Les algues peuvent être cultivées sur des terres impropres aux cultures vivrières, mais personne ne sait encore comment produire de manière optimale les grandes quantités d'algues nécessaires pour fournir ne serait-ce qu'une petite fraction de l'appétit mondial en carburant. Une étude réalisée en 2004 à l'Université du New Hampshire a conclu que 30 millions d'acres, un espace de la taille de la Caroline du Sud, seraient nécessaires pour cultiver suffisamment d'algues pour satisfaire les besoins de transport des États-Unis.



L'investissement d'ExxonMobil intervient après un mini-boomlet l'année dernière d'investissements dans les algues alors que les prix du pétrole montaient en flèche. D'autres compagnies pétrolières telles que Chevron, Royal Dutch Shell et BP ont investi dans les algues. L'année dernière, le fonds d'investissement Cascade de Bill Gates a investi 50 millions de dollars dans Sapphire Energy, basé à San Diego.

Les investissements ont considérablement ralenti après la chute des prix du pétrole, bien que la collaboration actuelle suggère que d'autres investissements seront à venir.
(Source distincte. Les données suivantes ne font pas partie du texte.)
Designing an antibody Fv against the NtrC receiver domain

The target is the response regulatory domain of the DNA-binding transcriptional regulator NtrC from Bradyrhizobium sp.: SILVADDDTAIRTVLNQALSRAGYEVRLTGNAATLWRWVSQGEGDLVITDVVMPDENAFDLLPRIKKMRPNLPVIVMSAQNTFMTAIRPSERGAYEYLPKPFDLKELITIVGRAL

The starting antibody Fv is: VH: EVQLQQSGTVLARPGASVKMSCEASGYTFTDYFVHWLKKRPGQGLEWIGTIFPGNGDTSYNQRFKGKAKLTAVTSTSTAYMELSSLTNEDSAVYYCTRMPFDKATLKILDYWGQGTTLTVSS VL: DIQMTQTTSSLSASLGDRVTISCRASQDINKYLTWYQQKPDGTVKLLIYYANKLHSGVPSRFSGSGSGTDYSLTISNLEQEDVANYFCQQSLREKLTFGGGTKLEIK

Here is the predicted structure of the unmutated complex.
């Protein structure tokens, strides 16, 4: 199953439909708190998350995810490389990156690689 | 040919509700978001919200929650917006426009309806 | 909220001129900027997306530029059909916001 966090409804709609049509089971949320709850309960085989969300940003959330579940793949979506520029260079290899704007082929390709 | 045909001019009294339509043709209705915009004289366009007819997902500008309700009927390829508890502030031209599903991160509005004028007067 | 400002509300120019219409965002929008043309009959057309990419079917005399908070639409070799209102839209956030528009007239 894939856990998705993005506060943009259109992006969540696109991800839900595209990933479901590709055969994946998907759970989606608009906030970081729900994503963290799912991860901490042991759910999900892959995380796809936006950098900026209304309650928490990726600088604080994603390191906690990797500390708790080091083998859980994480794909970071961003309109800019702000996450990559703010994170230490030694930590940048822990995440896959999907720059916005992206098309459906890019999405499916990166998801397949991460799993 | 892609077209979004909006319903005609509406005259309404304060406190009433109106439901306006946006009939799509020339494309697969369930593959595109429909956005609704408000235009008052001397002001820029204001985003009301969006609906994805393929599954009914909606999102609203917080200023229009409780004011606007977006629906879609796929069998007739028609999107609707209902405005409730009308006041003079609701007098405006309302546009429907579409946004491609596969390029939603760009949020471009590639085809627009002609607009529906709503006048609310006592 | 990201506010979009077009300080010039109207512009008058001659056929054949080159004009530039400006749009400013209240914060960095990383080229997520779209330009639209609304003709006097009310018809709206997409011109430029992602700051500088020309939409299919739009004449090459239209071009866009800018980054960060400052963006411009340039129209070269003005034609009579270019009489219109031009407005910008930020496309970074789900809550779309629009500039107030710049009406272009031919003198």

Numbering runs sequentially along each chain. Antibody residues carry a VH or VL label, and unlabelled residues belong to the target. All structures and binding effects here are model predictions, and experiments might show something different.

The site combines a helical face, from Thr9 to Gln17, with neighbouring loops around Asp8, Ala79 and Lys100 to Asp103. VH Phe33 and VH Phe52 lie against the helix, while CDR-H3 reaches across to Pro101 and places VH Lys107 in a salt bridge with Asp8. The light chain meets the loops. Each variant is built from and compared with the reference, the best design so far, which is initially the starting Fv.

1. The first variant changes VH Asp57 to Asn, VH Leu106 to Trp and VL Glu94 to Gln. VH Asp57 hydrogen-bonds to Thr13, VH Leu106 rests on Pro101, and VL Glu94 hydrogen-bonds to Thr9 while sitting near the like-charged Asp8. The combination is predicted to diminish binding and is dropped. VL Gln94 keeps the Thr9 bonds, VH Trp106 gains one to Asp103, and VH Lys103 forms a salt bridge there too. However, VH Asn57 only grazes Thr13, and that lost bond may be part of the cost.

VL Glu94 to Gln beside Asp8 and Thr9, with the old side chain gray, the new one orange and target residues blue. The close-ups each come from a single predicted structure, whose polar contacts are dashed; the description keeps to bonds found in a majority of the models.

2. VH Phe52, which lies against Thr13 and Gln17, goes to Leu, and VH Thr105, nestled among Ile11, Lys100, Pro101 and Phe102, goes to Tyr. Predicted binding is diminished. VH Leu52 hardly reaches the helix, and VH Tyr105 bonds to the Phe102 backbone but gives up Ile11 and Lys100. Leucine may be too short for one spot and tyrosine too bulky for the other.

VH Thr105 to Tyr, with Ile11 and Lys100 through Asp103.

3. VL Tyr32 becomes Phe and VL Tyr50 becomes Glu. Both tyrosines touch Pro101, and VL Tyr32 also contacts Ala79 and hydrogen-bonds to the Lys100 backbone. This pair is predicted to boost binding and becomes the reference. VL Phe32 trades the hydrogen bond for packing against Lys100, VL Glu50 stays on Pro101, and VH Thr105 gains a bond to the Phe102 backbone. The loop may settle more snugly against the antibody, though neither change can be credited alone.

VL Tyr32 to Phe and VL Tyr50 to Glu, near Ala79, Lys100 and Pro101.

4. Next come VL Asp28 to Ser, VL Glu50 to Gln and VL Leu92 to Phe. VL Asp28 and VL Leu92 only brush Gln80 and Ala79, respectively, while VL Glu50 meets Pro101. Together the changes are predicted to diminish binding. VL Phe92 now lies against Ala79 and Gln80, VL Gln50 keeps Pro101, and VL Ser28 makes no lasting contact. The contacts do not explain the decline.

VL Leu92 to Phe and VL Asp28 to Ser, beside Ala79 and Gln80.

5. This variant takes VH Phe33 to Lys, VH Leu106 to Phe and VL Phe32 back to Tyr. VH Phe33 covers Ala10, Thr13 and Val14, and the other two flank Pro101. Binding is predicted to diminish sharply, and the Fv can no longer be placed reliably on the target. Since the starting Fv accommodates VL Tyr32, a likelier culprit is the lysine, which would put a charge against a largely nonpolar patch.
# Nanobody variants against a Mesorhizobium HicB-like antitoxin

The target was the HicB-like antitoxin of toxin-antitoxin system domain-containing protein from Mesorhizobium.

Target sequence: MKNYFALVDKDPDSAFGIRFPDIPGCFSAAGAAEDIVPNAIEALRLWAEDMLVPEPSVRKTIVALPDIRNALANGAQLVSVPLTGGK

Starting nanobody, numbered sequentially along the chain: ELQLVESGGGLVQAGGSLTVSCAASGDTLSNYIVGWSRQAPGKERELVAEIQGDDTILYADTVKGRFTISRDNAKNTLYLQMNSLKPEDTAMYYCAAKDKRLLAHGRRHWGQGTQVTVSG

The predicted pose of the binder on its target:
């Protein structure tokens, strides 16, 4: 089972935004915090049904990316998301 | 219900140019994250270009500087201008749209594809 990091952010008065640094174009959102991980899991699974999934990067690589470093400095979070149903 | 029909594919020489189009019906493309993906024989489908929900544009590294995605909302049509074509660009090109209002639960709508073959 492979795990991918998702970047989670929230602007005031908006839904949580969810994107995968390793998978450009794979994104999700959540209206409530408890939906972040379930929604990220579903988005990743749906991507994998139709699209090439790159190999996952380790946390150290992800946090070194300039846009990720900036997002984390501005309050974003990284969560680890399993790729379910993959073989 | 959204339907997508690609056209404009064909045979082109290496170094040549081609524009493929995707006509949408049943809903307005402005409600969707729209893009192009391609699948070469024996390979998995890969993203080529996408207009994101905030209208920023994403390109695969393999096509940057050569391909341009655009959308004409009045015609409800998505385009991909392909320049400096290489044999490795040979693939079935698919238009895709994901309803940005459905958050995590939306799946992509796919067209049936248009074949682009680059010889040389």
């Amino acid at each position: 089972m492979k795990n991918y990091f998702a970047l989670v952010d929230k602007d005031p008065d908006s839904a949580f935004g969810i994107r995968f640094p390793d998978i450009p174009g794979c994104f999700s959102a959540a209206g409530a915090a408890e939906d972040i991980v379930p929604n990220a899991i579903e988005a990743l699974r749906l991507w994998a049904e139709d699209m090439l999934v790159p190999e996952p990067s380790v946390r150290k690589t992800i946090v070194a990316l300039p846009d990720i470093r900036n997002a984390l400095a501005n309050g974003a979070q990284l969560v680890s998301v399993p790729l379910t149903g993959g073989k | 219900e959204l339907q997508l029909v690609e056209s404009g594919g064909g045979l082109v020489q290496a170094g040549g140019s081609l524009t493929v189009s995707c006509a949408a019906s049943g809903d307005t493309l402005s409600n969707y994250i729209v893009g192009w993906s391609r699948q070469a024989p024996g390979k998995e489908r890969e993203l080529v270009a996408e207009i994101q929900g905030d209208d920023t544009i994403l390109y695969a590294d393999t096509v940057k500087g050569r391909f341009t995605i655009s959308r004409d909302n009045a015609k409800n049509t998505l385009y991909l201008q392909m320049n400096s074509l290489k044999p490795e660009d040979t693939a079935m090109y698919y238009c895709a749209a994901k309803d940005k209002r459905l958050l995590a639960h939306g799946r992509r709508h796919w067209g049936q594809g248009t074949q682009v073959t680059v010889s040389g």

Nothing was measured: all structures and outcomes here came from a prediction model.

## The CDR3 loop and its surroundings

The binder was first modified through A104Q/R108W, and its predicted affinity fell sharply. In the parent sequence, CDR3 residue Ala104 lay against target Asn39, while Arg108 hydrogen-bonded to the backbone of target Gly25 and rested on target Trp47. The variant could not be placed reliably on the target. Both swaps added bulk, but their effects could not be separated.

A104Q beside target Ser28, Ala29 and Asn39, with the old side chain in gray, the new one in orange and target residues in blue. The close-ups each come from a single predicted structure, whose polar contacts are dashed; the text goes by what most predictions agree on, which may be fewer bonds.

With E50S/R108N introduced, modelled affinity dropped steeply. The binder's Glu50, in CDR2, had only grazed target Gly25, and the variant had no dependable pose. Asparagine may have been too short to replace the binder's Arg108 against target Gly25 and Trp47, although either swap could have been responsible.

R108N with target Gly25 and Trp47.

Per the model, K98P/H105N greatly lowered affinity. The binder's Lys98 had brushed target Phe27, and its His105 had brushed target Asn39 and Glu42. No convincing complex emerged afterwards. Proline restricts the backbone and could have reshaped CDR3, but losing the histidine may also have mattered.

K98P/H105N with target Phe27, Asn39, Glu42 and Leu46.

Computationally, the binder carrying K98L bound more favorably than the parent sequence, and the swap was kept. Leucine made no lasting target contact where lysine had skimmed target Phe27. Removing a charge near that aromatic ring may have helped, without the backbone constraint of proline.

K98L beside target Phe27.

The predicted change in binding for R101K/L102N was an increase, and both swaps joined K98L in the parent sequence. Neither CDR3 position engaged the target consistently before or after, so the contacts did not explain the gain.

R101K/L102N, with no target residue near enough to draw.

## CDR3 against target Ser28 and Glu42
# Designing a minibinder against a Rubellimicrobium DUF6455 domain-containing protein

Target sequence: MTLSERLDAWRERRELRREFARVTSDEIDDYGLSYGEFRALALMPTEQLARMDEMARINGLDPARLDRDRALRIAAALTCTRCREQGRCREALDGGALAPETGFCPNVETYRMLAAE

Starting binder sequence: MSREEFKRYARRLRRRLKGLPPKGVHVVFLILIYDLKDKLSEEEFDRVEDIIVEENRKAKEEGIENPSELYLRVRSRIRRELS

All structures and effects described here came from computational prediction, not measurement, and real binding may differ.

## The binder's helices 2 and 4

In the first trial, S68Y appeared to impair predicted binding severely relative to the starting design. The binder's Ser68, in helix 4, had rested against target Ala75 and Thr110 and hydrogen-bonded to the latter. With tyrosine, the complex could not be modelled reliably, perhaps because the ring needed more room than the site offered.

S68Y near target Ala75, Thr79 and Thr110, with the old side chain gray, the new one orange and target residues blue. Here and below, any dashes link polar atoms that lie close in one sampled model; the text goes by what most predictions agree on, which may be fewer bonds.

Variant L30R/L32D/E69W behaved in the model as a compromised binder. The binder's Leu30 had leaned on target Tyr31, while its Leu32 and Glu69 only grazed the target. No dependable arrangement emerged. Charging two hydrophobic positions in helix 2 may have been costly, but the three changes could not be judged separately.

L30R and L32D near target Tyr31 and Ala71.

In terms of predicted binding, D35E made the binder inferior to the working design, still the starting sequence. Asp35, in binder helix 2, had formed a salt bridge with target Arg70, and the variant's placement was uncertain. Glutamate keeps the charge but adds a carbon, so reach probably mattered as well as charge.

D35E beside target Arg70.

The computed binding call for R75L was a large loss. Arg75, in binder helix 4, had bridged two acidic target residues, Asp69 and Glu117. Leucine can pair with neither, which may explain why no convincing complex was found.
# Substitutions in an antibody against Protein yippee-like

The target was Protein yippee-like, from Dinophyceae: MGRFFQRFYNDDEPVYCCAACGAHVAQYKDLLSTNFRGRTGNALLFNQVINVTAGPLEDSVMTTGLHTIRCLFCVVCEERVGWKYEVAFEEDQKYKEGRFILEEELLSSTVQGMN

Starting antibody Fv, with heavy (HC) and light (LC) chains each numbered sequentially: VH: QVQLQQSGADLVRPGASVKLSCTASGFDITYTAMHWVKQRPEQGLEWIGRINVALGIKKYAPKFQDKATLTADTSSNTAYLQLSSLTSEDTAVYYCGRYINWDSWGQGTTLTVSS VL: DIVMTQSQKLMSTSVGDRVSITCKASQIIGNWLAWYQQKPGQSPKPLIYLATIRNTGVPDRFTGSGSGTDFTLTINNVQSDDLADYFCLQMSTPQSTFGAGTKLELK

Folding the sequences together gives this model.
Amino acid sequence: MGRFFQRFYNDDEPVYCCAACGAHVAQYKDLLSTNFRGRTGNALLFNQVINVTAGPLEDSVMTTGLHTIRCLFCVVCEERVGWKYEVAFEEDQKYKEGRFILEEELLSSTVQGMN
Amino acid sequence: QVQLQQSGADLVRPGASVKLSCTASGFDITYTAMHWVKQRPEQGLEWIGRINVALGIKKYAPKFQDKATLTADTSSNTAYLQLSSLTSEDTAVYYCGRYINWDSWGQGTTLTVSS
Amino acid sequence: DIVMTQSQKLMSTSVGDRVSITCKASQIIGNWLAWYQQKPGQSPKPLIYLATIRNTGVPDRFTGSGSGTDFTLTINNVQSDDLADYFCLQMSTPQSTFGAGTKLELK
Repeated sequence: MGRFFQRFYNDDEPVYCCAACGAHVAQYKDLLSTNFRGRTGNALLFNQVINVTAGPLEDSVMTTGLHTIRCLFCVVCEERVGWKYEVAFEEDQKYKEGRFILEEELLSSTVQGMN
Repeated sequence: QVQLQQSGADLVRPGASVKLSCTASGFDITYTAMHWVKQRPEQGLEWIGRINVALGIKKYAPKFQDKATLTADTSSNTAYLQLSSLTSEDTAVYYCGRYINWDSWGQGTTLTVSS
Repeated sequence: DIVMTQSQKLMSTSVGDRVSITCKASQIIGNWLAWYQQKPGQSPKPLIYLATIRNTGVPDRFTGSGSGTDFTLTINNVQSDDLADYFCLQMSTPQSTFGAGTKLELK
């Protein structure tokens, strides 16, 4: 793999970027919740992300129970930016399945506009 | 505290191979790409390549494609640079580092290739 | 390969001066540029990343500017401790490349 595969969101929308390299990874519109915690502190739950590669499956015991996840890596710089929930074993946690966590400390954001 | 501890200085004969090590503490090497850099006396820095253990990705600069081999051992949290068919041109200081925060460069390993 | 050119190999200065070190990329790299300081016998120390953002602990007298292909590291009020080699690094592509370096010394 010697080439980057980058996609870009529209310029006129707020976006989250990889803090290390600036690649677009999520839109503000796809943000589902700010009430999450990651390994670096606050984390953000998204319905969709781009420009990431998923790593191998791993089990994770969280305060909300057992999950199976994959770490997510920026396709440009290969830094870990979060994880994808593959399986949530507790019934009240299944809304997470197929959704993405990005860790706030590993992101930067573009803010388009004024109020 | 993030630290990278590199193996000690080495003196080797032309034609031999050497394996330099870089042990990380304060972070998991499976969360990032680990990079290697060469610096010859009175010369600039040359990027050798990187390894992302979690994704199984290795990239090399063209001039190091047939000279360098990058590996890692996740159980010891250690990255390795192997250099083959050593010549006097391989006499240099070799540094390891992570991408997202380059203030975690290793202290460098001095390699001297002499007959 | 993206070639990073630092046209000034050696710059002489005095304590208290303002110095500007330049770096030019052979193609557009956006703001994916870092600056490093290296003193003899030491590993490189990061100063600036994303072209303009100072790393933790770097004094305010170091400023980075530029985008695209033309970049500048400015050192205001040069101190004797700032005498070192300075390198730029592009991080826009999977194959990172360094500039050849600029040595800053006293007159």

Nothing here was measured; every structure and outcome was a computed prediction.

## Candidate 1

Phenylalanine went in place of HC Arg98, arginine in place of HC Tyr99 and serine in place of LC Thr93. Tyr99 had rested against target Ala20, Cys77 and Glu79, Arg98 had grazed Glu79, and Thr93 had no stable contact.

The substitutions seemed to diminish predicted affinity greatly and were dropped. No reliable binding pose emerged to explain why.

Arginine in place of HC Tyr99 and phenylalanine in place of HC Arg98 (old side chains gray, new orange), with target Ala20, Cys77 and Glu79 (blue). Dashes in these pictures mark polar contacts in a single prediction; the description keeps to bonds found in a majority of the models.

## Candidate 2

Le ministère de l'Énergie vient d'annoncer qu'il investira 85 millions de dollars en fonds de relance dans les biocarburants avancés qui peuvent être dérivés d'algues et d'autres matières premières.

En cas de succès, la collaboration entre la société Venter et ExxonMobil pourrait signifier un investissement de plusieurs milliards de dollars, a déclaré Jacobs, chiffres que Craig Venter n'a pas vus dans une entreprise commerciale depuis les jours les plus excitants de Celera à la fin des années 1990.

Cette entreprise a produit une science exceptionnelle, mais a eu moins de succès en tant qu'entreprise. Le temps nous dira si ce dernier pari à haut risque dans une technologie nouvelle et prometteuse, mais non essayée, créera une révolution dans les affaires et la science ou s'avérera être juste une sorte d'écume d'étang.